Ya estás perdido. Ese texto original posiblemente no lo acabes nunca. Continúas con el siguiente y comienza el mismo proceso con la salvedad de que ya tienes otra buena cantidad de pestañas abiertas que surgieron del texto previo. La mezcla que tienes frente a ti será exquisita.

El mapa de ideas que cada persona dibuja a partir del mismo texto seguro no es nunca el mismo. La maravilla de la democratización de estos avances es que nos pone a todos en el tablero de juego. Señala Goldsmith “Sólo consideremos como `leemos´ internet: analizamos, organizamos, forwardeamos, canalizamos, tuiteamos y retuiteamos. Hacemos más que solo `leer´. Por fin se ha dado aquel momento de igualdad tan teorizado, en que el lector se convierte en el autor y viceversa.”

Todo esto afecta de forma directa a la manera en que nos relacionamos y dibuja una nueva red de lugares de intercambio, que pasan de los cafés, parques y calles a la plaza virtual. El espacio público se ha deslocalizado y en lugar de quedar a jugar a la pelota en el parque quedas a jugar a Minecraft en Internet.

Todavía más cambio es que comenzamos a concebir la escritura como una herramienta para comunicar más allá de nuestras fronteras naturales y temporales. Christian Bök en su proyecto Xenotext Experiment inocula un poema a una bacteria, la más resistente del planeta que puede sobrevivir al calor, al frío y hasta a la radiación. Esto le permitiría sobrevivir a una eventual destrucción de la Tierra y así, también el poema. Un poema que el ojo humano no puede apreciar pero que se espera que pueda leerse en un futuro por quién sabe quien una vez se haya extinguido la raza humana. El espacio urbano al que queremos comunicar se amplía por millones en espacio y en tiempo. El urbanismo que conocíamos hasta ahora pierde su sentido, la escala ya es interestelar. Que habitamos de una forma híbrida el espacio ya lo tenemos asumido, estamos físicamente aquí pero virtualmente conectados con cualquier otro rincón del planeta, pero se añade ahora la cuestión de que habitamos para tiempos muy alejados en sí. Ya no pensamos el espacio en tres dimensiones, sino en cuatro. Vemos en streaming un concierto y vamos comentándolo en la misma página y a tiempo real desde cualquier parte del mundo en cualquier huso horario. Intercambiamos con desconocidos, que tornan compañeros cercanos en cuanto coincides virtualmente en varios eventos.

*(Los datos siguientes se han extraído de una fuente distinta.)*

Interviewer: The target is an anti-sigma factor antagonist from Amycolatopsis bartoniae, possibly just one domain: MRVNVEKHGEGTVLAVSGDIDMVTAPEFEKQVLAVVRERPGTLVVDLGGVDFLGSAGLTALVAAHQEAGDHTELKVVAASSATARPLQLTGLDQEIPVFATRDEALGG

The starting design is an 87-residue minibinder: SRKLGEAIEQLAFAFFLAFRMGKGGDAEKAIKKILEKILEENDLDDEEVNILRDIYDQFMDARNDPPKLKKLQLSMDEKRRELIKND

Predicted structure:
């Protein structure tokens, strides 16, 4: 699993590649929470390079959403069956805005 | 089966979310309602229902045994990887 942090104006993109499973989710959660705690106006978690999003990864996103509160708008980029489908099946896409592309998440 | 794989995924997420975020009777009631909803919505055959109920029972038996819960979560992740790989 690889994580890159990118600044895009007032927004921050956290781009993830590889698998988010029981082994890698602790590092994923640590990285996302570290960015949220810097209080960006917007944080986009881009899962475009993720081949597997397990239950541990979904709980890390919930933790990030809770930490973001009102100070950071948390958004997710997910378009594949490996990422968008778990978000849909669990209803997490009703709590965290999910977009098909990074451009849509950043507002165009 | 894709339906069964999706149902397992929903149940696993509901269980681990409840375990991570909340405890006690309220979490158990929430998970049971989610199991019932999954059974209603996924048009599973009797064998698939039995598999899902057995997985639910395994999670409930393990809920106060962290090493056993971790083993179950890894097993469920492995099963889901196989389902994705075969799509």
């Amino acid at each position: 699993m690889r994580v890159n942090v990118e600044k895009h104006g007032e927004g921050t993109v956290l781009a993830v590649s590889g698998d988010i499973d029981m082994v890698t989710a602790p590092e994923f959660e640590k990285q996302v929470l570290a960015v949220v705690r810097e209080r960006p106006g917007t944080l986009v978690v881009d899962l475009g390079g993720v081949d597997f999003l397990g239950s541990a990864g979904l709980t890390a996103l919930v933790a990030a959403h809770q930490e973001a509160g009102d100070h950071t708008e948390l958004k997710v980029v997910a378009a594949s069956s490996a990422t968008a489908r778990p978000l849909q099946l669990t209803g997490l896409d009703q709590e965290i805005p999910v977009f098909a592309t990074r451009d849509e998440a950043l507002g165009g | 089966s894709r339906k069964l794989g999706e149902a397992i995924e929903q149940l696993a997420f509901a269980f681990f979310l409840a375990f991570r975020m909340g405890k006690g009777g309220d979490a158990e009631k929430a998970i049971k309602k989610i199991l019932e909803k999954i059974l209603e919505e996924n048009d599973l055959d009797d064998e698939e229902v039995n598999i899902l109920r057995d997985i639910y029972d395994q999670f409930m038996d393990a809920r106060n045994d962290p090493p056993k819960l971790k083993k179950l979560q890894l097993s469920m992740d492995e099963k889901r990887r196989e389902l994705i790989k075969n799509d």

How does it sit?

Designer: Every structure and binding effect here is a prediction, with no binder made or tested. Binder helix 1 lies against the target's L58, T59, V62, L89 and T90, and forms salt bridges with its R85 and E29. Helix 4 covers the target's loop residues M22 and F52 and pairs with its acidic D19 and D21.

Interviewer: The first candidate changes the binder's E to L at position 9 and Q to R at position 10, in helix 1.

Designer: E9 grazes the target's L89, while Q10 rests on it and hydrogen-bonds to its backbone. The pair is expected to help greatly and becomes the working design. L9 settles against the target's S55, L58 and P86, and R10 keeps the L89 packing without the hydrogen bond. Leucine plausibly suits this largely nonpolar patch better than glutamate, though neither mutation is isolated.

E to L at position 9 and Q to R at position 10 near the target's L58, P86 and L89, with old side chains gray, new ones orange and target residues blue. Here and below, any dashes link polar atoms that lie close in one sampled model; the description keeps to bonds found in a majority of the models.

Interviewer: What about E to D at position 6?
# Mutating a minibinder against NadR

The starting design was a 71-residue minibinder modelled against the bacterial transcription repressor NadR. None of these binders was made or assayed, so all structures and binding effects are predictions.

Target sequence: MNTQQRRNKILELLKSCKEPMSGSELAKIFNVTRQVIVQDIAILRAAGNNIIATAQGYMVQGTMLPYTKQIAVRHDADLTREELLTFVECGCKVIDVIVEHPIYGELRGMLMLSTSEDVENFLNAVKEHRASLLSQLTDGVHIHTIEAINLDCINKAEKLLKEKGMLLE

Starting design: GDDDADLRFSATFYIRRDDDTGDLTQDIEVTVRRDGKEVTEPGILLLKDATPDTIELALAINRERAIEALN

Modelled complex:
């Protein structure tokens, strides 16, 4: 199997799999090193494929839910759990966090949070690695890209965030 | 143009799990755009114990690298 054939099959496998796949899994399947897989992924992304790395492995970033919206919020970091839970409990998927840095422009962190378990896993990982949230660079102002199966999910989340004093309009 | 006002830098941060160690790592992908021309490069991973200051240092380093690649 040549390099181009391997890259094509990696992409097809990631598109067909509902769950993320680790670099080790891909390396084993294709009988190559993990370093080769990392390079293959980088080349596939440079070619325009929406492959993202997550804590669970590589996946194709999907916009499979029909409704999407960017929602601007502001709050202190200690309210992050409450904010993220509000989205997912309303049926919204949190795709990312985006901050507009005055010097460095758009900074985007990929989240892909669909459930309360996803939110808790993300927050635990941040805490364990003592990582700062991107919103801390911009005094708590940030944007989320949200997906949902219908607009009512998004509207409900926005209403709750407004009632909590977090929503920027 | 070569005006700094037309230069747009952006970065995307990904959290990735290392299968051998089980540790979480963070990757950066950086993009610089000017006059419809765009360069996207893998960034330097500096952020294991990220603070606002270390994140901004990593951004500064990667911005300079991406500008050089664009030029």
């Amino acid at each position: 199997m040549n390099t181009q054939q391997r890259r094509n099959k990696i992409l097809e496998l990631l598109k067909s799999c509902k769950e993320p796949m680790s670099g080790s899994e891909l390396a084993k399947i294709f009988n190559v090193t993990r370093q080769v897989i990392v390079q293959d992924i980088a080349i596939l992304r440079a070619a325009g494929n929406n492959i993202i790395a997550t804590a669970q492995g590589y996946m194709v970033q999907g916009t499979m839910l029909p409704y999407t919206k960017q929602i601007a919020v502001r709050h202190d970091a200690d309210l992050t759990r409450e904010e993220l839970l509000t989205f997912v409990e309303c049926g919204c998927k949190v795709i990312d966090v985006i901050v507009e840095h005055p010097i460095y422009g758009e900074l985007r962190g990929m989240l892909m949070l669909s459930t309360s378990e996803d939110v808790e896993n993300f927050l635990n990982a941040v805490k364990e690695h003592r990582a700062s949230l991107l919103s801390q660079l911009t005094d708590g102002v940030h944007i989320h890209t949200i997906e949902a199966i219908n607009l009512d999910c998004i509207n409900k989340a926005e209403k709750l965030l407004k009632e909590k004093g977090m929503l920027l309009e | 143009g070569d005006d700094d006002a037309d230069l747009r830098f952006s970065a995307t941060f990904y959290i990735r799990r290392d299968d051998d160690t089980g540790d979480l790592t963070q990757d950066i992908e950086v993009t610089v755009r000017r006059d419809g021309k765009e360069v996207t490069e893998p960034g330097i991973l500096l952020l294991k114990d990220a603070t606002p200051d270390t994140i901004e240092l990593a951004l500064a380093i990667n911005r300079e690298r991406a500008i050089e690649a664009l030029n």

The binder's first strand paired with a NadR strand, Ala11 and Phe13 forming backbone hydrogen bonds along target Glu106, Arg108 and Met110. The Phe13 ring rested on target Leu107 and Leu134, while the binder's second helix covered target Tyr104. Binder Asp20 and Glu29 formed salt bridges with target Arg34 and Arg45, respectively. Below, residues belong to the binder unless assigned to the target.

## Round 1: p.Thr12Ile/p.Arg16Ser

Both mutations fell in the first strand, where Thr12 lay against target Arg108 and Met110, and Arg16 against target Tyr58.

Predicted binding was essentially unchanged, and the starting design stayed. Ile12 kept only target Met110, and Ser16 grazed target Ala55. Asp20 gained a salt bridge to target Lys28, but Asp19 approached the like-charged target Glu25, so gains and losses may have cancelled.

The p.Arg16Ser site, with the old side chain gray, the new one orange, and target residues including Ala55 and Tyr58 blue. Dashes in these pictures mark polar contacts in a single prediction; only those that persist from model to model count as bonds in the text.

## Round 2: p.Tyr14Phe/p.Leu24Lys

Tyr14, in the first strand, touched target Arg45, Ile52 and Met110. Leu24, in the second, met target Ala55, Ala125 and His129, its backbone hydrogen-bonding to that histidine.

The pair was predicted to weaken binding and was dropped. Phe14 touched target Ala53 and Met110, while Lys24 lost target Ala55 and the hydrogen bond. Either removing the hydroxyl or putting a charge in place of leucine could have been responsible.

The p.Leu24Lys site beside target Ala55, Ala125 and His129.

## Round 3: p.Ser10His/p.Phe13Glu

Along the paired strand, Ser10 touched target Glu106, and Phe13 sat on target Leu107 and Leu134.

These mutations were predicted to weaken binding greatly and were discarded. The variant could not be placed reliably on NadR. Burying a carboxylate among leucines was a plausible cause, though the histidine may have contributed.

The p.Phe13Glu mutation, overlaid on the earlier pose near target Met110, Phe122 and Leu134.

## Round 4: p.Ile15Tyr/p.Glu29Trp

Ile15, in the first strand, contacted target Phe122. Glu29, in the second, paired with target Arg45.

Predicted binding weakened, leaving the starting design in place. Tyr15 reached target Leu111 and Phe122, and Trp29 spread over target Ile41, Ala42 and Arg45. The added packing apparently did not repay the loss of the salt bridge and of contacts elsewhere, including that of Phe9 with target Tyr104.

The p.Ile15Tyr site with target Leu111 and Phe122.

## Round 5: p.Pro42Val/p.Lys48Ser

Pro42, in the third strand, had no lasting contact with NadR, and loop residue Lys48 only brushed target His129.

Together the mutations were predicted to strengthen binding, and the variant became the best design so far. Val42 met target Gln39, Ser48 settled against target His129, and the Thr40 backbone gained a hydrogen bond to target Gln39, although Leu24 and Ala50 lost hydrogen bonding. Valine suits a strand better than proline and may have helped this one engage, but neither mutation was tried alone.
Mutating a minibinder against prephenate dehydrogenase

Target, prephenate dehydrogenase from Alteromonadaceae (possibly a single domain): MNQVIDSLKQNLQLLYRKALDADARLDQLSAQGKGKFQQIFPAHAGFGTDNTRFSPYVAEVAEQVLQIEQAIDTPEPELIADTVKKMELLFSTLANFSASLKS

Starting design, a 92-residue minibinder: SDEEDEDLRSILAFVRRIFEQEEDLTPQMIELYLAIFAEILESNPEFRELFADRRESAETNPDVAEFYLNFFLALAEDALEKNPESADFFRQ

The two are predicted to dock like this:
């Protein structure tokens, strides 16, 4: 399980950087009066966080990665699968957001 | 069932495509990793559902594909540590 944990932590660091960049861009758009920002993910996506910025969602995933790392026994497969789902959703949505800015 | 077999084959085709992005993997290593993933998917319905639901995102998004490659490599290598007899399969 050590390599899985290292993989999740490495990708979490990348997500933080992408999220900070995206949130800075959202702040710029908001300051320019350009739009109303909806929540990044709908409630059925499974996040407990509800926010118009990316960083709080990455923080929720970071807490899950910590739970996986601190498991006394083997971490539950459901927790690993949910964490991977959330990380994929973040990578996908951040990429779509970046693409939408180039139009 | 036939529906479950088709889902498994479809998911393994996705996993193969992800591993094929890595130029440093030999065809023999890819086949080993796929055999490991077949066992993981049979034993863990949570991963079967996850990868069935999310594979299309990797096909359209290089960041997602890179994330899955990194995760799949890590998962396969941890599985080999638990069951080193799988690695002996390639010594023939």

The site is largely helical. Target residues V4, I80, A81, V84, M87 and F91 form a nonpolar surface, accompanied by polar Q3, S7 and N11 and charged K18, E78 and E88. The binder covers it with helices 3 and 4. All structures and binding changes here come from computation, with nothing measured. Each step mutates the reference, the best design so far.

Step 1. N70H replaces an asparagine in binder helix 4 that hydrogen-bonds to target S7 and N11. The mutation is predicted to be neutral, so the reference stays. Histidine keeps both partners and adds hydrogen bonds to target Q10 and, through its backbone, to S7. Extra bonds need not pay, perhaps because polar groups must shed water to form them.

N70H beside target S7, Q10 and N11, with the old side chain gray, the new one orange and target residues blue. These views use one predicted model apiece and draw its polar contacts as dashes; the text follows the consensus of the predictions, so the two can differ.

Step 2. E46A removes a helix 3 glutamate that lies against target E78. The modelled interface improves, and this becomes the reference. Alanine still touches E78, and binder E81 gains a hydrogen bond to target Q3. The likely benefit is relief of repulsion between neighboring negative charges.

En paralelo a los beneficios indiscutibles de la liberación de las fronteras físicas para el intercambio de conocimiento cabe preguntarse mucho al respecto de sus consecuencias negativas, desde cómo puede afectar cambiar el aire libre por los pixeles al problema de la adicción, retratado en el estremecedor documental Web junkie.

La tecnología avanza sin duda a una velocidad mayor de lo que evolucionamos nuestra capacidad para apoderarnos de ella, lo que puede ocasionar un cierto desfase que nos haga perdernos en un nuevo universo que aun no dominamos del todo. Somos la generación bisagra y falta una actualización urgente de los sistemas educativos que nos permitan entender y dominar las posibilidades de la red para evitar que, no al contrario, ésta nos domine a nosotros. Nos enfrentarnos a este nuevo mundo virtual que nos rodea por nuestra cuenta, de forma autodidacta, lo que puede desencadenar vicios o malos hábitos pero que potencia fuertemente nuestra capacidad personal de reacción y autoaprendizaje. Nunca el ser humano había vivido tan alerta, nos reseteamos al ritmo que descargamos la siguiente actualización.